Fueron miles, millones, quienes llegaron a estos sures buscando refugio, trabajo y futuro en la inmensidad de nuestras pampas, playas, montañas y praderas donde lograron asentarse formando familias y organizando pueblos. Así fue como la República Argentina recibió inmigrantes de todo el planeta, que poblaron territorios y se afincaron con pobladores y originarios de otras latitudes.
Desde tiempos inmemoriales, toda emigración es primero y ante todo una esperanza, pero ahora en un mundo infinitamente más complejo y plagado de feroces guerras activas que por momentos parecen a punto de ser mundiales e interminables. En esos contextos los puestos de trabajo son menos atractivos que hasta hace algunos años, y las migraciones son más conflictivas y sobre todo de difíciles legalizaciones. Hoy a Europa llegan africanos y albaneses, azeríes y norsaharianos, orientales y ucranianos fugitivos, y no siempre son bienvenidos.
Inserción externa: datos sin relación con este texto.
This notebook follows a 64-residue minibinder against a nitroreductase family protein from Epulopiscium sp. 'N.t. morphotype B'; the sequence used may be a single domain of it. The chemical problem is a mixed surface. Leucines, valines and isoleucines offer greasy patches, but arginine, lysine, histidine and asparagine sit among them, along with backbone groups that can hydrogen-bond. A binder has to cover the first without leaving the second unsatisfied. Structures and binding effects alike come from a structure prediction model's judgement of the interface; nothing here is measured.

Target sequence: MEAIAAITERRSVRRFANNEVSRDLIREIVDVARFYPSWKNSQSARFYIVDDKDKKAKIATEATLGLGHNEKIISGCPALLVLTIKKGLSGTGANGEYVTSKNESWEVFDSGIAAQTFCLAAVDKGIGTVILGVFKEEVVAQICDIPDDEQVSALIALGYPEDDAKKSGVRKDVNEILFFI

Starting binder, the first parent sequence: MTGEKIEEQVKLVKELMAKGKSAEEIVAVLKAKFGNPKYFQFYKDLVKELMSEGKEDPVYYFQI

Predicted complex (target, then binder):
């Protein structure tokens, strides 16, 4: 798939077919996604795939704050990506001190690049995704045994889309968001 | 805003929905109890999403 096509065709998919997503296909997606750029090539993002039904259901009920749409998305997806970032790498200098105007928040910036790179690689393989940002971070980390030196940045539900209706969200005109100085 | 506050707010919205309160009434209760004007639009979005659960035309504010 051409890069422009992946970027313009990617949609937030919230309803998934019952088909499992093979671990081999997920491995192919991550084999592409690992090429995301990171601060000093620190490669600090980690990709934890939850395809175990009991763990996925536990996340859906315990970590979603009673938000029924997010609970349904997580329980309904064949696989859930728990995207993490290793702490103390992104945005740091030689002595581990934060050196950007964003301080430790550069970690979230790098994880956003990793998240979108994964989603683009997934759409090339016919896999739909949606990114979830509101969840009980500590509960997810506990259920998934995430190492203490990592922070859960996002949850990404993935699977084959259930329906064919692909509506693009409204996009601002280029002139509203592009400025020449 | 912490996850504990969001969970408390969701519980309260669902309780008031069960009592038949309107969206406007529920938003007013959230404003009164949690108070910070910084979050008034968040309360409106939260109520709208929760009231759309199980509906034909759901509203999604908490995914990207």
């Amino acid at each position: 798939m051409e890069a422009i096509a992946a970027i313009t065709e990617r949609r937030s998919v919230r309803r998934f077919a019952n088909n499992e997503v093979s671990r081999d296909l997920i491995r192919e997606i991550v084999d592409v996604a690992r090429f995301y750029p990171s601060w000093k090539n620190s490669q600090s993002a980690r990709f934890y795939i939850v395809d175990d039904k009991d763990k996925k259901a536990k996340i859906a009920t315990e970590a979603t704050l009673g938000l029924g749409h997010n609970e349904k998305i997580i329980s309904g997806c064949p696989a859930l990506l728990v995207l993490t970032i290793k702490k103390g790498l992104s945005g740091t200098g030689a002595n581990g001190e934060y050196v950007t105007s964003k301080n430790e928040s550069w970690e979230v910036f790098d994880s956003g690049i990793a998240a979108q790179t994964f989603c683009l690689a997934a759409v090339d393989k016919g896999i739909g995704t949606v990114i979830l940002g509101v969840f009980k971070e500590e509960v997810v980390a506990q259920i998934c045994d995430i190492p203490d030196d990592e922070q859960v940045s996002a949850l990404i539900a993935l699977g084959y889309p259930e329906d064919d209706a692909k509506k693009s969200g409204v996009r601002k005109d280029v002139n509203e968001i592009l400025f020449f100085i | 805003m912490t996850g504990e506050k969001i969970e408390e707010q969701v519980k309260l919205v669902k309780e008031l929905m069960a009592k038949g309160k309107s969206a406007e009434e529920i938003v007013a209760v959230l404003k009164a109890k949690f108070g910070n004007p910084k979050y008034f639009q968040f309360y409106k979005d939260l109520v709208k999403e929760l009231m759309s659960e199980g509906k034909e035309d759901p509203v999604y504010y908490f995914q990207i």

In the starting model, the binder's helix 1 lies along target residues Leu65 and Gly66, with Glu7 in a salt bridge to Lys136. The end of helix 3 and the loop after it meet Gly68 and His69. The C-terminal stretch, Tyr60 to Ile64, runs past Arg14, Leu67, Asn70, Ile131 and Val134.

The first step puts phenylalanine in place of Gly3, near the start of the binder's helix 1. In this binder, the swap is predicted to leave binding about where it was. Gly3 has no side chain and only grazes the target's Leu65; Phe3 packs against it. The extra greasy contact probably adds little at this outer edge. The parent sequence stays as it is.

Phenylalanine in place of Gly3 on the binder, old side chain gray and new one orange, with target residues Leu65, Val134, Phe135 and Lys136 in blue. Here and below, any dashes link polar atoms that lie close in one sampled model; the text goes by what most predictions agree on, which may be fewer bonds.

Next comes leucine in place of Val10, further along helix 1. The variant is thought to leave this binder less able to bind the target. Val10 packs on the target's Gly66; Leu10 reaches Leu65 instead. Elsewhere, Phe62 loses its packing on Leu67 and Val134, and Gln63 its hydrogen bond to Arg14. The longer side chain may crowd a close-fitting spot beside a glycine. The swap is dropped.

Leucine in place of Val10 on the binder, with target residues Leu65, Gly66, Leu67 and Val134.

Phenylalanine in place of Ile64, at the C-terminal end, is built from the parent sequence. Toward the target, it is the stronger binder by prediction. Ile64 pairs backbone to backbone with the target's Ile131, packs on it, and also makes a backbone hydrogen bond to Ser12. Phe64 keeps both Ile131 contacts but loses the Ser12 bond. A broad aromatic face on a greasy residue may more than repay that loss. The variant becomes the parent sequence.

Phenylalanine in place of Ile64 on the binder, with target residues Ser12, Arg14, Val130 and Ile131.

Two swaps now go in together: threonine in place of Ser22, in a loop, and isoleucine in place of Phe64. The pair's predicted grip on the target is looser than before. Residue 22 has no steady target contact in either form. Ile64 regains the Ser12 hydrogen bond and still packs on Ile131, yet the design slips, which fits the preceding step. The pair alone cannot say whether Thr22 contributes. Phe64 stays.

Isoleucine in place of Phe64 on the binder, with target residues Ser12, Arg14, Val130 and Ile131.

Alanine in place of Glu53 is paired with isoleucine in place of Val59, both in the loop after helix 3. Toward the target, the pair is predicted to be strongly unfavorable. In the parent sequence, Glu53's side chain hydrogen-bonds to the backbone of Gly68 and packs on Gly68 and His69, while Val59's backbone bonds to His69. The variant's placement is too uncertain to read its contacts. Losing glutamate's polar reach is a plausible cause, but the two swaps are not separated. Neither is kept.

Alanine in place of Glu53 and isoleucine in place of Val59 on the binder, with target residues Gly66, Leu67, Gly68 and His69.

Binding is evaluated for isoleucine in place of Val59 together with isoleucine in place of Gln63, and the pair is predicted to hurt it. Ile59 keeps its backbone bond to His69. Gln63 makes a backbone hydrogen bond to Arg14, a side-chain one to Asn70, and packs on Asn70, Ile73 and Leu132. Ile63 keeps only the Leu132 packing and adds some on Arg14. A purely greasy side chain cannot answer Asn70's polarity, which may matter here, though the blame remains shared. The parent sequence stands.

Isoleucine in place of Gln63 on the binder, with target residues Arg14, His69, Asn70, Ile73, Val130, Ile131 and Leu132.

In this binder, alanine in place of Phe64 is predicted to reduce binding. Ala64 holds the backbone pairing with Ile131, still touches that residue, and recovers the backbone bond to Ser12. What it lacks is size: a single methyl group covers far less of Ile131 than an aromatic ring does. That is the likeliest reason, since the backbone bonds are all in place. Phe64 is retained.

Y como son fama además las dificultades migratorias para radicarse en los Estados Unidos, Canadá y otros países, quizás por eso en Nuestra América, como la llamó José Martí, hay tantos migrantes a destinos diversos además de los tradicionales países limítrofes como Paraguay, Uruguay y Brasil, cuyos sistemas y órdenes internos suelen parecer más amigables.
También es claro que si bien la globalización facilita los contactos entre continentes y habilita vías inmediatas de comunicación que vuelven menos penosa la separación de familiares y amigos, siempre es arduo, y en ocasiones muy ingrato, admitir realidades diferentes. Que inexorablemente allí están y son ineludibles. Tanto que algunos países que tradicionalmente acogían argentinos por supuestamente mejor calificados, ahora y debido a sus propias crisis y al Narco Feroz, están cambiando sus políticas inmigratorias.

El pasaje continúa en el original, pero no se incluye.